NEW YORK: Oil prices slipped on Wednesday, eating into the previous day’s gains as investors monitored developments in the Red Sea, where shippers are returning despite further attacks on Tuesday.
Brent crude futures were down 53 cents, or 0.7%, at $80.54 a barrel by 10:59 a.m. EST (1559 GMT).
US West Texas Intermediate crude fell 67 cents, or 0.9%, to $74.90. Danish shipping company Maersk said it has scheduled several dozen container vessels to travel via the Suez Canal and Red Sea in the coming weeks after calling a temporary halt to those routes this month after attacks by Yemen’s Iran-backed Houthi.
France’s CMA CGM also said it was resuming passage through the Red Sea after deployment of a multinational task force to the region.
“I think we have to wait and see whether the increased naval patrols and rerouting of ships lead to a decline in attacks,” said Callum Macpherson, head of commodities at Investec.
Both the Brent and WTI benchmarks settled more than 2% higher in the previous session as the latest attacks on ships in the Red Sea prompted fears of shipping disruption.
The prospect of a prolonged Israeli military campaign in Gaza remained a major driver of market sentiment. Israeli forces pummelled central Gaza by land, sea and air on Wednesday, a day after Israel’s Chief of Staff Herzi Halevi told reporters the war would go on “for many months”.
Elsewhere, oil loadings at the Russian Black Sea port of Novorossiisk were suspended because of a storm. However, the Caspian Pipeline Consortium (CPC) terminal near the port was open, Kazakhstan’s energy ministry said.

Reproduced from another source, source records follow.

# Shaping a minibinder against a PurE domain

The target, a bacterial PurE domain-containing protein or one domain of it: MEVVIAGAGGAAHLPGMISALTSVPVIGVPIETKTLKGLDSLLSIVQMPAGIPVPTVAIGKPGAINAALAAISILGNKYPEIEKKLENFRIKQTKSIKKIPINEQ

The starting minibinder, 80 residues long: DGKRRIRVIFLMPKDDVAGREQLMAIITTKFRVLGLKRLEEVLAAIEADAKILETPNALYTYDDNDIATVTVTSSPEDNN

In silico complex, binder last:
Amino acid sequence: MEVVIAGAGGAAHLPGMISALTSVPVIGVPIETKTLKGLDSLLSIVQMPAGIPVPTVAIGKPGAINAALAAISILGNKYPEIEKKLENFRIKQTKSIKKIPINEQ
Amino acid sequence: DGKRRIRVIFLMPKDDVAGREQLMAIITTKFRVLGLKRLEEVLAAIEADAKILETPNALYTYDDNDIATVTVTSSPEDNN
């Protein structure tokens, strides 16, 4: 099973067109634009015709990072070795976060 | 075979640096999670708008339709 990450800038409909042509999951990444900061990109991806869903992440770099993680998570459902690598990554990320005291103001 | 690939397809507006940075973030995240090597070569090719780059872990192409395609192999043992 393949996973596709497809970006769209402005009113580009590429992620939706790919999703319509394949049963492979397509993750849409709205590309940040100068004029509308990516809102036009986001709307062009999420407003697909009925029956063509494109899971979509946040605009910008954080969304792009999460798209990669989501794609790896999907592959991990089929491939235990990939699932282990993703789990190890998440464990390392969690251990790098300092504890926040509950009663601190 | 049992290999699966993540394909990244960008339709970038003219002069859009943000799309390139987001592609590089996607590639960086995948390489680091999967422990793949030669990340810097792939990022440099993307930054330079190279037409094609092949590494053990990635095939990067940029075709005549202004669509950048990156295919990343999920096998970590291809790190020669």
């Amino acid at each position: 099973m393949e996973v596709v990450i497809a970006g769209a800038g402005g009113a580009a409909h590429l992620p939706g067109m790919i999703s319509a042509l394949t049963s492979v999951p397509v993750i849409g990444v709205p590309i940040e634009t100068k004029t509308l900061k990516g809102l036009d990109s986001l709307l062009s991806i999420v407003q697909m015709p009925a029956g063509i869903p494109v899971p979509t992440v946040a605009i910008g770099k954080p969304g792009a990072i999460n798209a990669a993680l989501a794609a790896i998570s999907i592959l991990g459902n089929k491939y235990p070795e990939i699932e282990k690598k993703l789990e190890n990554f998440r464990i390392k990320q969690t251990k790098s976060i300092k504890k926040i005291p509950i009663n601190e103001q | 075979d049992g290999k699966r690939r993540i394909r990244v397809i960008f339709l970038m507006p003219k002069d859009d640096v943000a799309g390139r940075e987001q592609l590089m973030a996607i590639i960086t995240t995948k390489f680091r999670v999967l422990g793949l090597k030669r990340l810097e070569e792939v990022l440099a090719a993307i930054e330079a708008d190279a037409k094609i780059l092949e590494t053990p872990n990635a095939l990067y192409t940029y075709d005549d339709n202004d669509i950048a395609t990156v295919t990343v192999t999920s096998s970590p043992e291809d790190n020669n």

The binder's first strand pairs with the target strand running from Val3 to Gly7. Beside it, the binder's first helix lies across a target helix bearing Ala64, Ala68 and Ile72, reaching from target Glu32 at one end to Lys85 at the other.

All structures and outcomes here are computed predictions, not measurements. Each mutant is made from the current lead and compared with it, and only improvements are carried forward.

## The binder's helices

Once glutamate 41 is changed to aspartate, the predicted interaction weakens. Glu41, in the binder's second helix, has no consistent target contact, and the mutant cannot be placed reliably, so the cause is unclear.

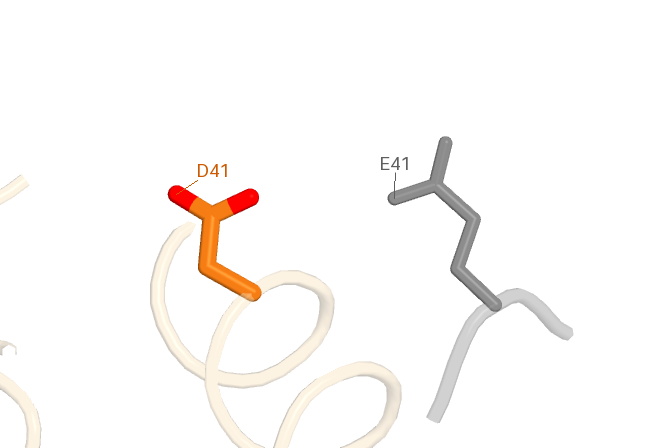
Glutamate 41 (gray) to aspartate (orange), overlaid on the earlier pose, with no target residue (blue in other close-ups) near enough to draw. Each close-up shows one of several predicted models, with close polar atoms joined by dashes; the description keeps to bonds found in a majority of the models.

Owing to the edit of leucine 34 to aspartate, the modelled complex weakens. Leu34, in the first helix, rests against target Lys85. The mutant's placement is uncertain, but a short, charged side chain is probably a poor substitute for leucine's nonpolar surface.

US crude stocks were expected to have fallen by 2.6 million barrels last week, while distillate and gasoline inventories were expected to have risen, a preliminary Reuters poll showed on Tuesday.
Inventory reports from the American Petroleum Institute and the Energy Information Administration are expected on Wednesday and Thursday respectively, a day later than normal because of the Christmas holiday.
Oil output in Russia, the third largest producer in the world after the US and Saudi Arabia, is expected to be steady or even to increase next year as Moscow has largely overcome Western sanctions, analysts said.